(Stored data)
====================

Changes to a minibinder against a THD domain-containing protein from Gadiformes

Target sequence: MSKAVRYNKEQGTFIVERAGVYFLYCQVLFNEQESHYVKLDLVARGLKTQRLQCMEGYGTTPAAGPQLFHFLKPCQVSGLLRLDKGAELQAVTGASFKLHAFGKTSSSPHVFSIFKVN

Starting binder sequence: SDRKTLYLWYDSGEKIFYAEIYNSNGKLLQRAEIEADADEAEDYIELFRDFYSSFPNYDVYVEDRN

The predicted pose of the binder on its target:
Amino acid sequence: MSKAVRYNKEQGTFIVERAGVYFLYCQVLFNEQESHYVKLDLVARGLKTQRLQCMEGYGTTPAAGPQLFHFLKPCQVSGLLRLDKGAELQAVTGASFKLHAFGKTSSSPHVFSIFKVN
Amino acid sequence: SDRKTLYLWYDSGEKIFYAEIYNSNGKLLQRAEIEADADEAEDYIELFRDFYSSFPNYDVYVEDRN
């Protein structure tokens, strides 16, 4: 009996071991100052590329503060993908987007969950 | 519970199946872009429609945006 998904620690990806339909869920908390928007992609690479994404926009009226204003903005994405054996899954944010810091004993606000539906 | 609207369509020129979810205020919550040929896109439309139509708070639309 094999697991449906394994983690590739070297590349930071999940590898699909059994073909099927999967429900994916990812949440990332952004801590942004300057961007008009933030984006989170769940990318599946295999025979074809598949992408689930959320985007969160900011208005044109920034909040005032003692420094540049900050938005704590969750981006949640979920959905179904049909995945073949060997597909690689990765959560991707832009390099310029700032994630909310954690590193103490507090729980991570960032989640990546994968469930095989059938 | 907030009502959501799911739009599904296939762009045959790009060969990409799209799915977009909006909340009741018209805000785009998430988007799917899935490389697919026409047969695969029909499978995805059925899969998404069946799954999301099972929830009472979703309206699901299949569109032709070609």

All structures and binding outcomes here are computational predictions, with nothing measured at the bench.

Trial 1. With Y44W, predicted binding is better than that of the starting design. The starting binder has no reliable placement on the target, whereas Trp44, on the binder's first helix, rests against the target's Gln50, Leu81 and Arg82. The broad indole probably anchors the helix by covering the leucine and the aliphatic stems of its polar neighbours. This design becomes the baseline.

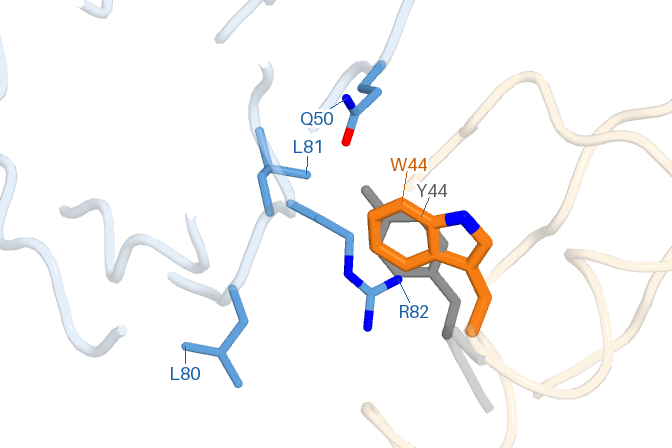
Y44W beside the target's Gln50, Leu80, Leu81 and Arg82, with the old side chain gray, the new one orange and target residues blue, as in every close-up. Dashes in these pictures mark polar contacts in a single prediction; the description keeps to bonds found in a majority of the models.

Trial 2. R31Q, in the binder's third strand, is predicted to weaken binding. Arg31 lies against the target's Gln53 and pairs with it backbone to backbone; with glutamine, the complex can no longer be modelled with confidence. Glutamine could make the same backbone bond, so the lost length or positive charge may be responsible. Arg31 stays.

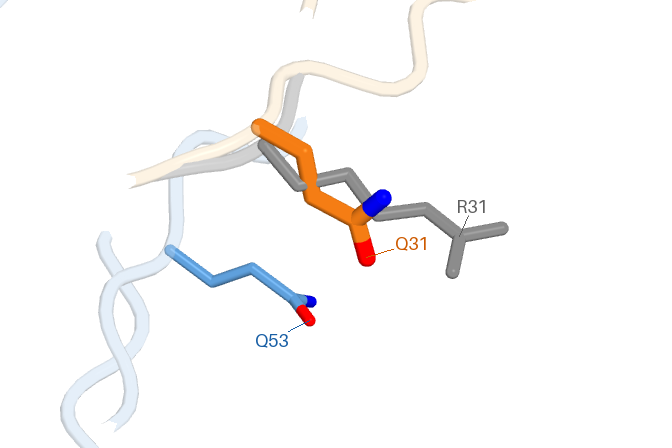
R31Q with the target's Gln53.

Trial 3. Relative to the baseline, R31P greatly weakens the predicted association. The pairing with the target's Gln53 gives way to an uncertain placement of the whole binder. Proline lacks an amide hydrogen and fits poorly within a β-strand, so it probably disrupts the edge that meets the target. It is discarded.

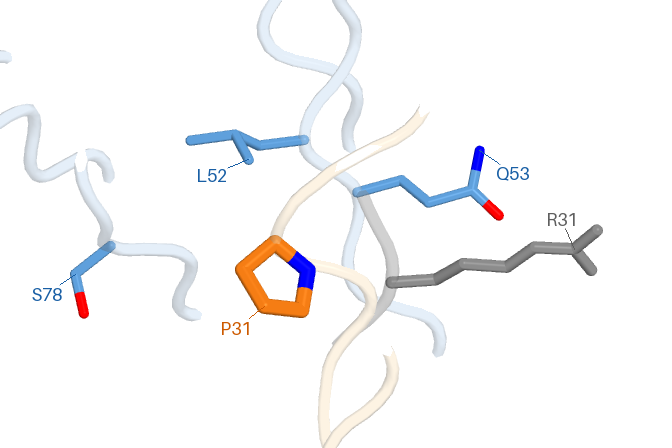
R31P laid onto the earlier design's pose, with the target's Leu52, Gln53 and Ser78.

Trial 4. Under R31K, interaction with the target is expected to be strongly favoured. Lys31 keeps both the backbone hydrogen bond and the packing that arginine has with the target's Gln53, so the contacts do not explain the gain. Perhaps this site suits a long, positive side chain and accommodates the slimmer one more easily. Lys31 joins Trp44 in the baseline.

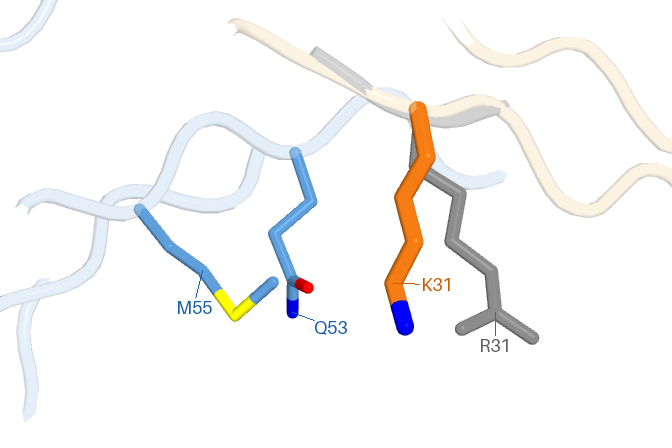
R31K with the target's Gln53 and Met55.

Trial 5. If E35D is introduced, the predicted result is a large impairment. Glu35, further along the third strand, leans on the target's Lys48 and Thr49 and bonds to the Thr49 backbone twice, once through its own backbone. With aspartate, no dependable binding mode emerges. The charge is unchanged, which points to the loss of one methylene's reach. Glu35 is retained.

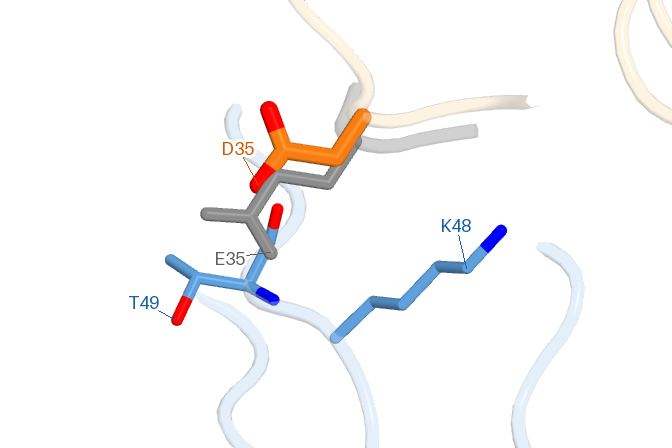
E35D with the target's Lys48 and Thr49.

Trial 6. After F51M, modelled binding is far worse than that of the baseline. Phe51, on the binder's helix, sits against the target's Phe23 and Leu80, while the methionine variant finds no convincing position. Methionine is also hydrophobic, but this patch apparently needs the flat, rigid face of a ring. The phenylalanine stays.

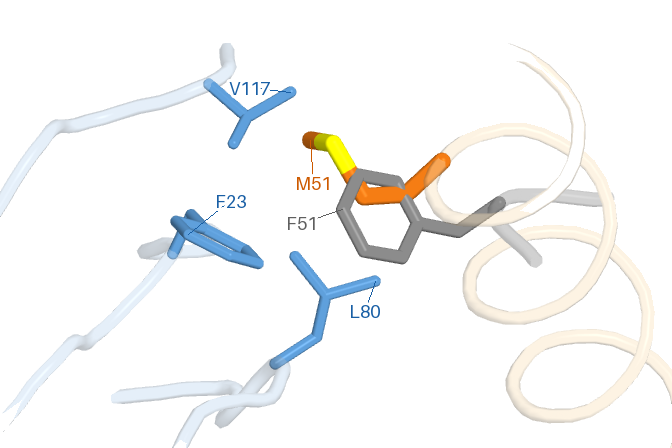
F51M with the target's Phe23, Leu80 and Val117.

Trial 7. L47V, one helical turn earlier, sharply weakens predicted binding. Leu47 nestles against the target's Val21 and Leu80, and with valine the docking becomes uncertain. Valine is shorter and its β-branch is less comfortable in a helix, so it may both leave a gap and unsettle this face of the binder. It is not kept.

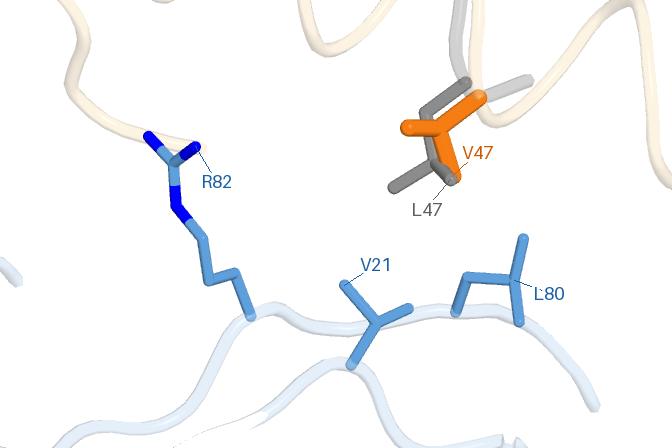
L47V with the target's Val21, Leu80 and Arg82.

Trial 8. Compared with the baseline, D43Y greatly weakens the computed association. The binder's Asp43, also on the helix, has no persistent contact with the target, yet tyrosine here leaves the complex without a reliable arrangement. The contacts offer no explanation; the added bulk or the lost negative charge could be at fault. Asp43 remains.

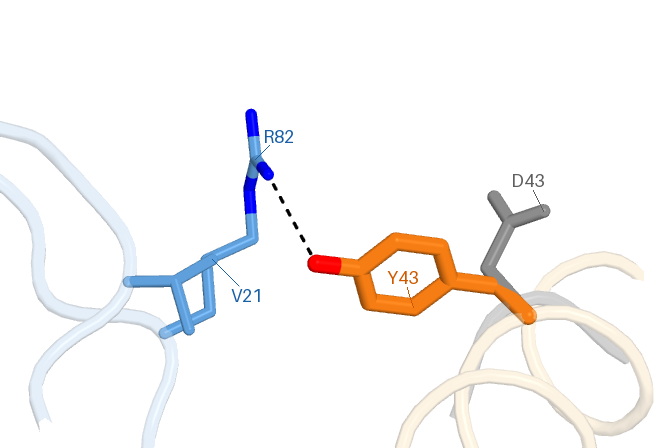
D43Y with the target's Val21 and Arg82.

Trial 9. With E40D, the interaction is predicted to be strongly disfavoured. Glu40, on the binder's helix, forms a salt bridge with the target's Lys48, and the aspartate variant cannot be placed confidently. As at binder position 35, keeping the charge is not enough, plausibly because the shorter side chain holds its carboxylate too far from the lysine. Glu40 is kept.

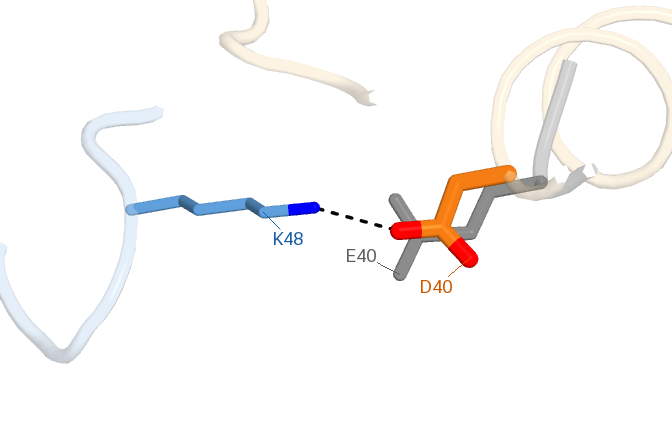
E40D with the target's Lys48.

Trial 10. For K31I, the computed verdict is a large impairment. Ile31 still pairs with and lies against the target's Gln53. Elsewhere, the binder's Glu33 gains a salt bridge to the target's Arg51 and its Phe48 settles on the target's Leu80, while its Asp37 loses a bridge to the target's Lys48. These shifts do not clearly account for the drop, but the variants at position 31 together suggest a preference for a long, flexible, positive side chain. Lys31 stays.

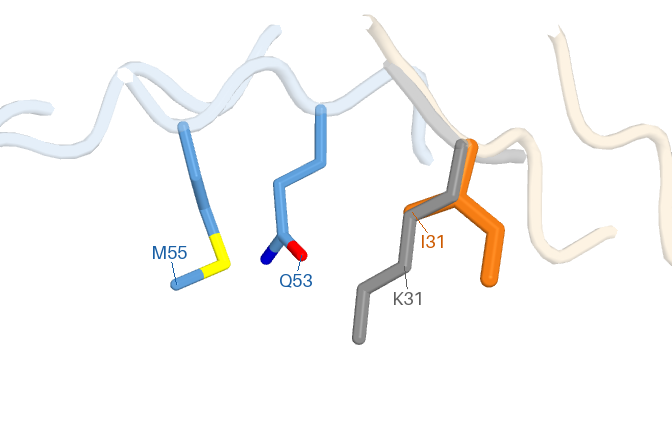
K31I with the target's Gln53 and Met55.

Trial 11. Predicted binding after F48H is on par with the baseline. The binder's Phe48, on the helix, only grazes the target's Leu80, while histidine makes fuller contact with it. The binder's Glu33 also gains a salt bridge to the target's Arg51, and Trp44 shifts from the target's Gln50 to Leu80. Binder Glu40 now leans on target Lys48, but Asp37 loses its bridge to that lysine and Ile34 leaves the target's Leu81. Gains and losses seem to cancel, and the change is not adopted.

====================

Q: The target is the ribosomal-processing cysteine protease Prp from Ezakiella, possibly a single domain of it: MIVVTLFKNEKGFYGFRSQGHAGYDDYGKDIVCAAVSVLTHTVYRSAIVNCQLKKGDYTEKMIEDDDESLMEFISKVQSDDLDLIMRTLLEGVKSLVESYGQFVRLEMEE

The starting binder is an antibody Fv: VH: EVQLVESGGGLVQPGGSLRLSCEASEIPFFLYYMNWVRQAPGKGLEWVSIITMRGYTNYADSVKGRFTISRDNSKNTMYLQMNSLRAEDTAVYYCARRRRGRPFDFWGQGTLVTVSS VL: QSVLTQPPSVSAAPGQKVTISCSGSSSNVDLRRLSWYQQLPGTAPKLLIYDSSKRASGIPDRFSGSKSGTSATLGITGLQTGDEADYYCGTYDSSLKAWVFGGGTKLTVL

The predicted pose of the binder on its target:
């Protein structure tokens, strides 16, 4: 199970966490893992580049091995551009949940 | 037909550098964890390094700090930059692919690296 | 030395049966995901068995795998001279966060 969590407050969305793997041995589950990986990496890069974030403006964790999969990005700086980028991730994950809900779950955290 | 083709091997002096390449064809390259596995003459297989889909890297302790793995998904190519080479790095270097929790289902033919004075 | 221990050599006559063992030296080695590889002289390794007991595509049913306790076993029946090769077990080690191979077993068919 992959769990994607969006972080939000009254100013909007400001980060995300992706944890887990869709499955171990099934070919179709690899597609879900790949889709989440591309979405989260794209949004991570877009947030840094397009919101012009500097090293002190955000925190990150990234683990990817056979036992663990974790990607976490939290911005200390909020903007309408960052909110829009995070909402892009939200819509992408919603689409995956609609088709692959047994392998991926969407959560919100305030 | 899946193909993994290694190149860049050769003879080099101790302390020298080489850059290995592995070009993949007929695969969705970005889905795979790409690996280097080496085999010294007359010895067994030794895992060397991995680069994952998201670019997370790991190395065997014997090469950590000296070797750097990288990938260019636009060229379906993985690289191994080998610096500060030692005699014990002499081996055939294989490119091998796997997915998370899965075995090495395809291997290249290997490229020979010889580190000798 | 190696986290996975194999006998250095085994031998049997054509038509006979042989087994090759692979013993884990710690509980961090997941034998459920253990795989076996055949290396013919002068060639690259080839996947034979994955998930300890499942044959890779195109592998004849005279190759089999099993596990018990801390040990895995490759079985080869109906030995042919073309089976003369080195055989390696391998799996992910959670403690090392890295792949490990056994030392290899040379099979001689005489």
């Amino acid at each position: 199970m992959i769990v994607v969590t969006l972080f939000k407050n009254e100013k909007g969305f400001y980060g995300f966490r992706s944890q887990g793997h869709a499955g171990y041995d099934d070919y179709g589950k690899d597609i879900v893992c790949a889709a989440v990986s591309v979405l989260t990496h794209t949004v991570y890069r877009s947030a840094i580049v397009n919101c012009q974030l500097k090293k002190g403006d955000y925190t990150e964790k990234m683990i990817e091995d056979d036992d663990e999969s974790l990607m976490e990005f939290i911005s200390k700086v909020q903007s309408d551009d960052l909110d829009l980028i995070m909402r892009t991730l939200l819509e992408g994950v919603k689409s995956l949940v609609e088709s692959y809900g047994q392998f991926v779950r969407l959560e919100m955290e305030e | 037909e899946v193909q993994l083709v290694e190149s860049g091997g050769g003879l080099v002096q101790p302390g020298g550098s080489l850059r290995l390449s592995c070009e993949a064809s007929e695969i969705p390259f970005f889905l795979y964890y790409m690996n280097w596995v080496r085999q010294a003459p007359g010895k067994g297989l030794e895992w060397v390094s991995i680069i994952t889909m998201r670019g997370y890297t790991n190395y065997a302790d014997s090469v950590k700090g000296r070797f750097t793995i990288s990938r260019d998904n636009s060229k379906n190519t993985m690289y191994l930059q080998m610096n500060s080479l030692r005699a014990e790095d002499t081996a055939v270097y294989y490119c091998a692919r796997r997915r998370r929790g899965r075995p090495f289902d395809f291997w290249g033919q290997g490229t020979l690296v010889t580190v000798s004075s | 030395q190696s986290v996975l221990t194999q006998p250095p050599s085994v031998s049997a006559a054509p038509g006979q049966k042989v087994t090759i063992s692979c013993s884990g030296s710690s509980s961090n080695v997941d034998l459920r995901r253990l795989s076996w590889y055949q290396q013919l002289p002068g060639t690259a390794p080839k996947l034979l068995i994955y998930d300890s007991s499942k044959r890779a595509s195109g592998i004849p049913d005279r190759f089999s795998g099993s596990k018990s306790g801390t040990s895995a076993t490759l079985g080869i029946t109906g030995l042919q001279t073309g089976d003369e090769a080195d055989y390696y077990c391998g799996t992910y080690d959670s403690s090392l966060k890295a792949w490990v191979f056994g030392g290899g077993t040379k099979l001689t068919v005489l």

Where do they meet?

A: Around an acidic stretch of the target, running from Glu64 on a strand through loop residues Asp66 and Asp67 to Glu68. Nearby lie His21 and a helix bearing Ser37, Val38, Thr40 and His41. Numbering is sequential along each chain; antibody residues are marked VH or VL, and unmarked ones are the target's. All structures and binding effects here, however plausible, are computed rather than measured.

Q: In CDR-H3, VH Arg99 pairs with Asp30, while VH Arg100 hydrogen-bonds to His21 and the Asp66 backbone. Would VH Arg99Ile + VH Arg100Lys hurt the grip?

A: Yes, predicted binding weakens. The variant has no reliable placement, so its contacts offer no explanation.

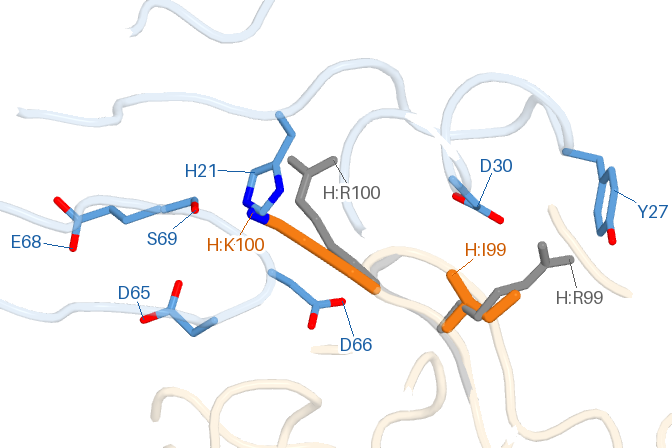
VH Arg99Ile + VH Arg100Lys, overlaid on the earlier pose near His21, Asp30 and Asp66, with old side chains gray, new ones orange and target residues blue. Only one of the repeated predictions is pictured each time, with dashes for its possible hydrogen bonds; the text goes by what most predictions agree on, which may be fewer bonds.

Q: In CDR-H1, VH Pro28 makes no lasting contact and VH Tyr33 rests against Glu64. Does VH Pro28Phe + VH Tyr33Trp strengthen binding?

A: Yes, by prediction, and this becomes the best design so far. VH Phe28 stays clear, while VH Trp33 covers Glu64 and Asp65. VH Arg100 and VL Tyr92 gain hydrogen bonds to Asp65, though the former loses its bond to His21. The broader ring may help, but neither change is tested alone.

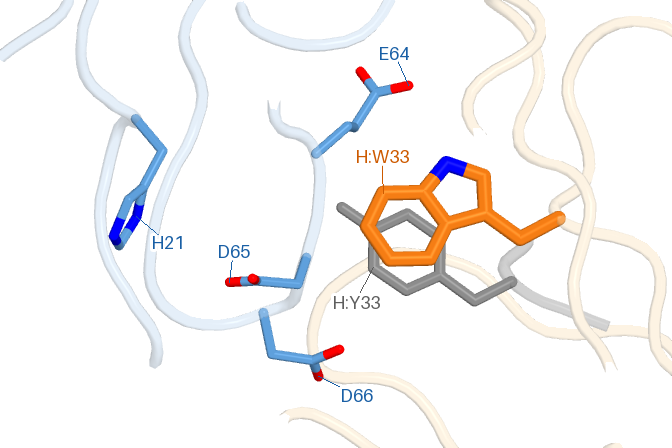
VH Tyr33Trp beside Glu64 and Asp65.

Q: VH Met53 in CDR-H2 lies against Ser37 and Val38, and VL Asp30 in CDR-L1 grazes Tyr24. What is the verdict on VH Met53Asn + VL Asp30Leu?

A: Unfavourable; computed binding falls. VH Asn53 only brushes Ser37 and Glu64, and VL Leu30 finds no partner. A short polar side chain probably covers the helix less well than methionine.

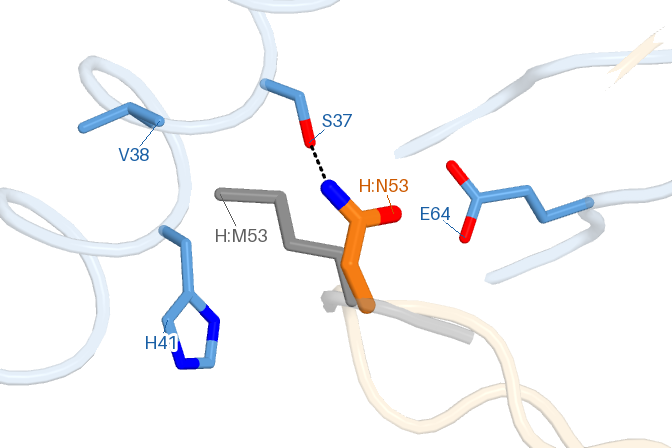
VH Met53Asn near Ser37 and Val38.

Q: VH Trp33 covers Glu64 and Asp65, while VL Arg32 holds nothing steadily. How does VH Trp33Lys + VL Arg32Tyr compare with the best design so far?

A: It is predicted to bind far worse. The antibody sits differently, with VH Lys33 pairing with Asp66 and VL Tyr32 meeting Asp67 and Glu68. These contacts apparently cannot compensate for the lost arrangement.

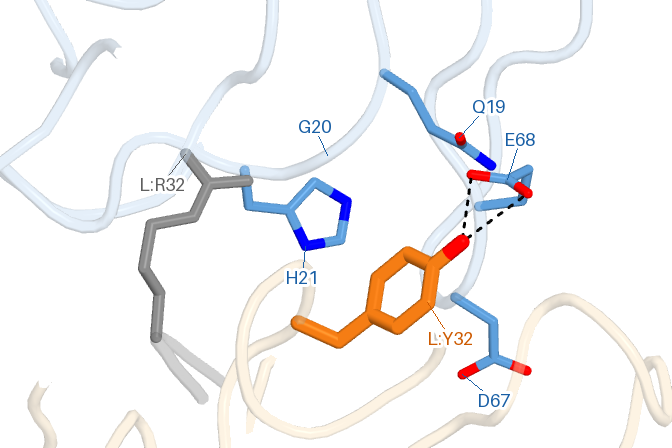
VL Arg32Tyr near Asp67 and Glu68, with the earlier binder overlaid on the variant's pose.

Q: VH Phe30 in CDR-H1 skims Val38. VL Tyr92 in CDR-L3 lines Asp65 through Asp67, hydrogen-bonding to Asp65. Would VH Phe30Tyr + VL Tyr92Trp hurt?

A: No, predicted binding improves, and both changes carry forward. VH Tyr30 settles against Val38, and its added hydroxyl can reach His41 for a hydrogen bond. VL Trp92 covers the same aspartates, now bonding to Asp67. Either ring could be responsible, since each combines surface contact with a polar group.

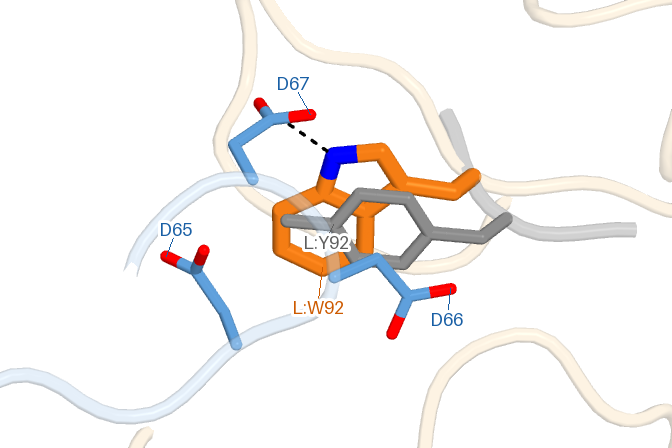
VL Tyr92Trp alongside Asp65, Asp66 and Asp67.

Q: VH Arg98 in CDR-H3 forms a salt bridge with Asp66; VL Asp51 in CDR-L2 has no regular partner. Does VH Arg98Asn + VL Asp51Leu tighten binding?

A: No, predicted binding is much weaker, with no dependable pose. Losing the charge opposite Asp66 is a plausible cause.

====================

What do the lines above say from the one containing "K31I with the target's Gln53 and Met55." down to the one containing "Trial 11. Predicted"? Return them exactly, both end lines included, and only them.

K31I with the target's Gln53 and Met55.

Trial 11. Predicted binding after F48H is on par with the baseline. The binder's Phe48, on the helix, only grazes the target's Leu80, while histidine makes fuller contact with it. The binder's Glu33 also gains a salt bridge to the target's Arg51, and Trp44 shifts from the target's Gln50 to Leu80. Binder Glu40 now leans on target Lys48, but Asp37 loses its bridge to that lysine and Ile34 leaves the target's Leu81. Gains and losses seem to cancel, and the change is not adopted.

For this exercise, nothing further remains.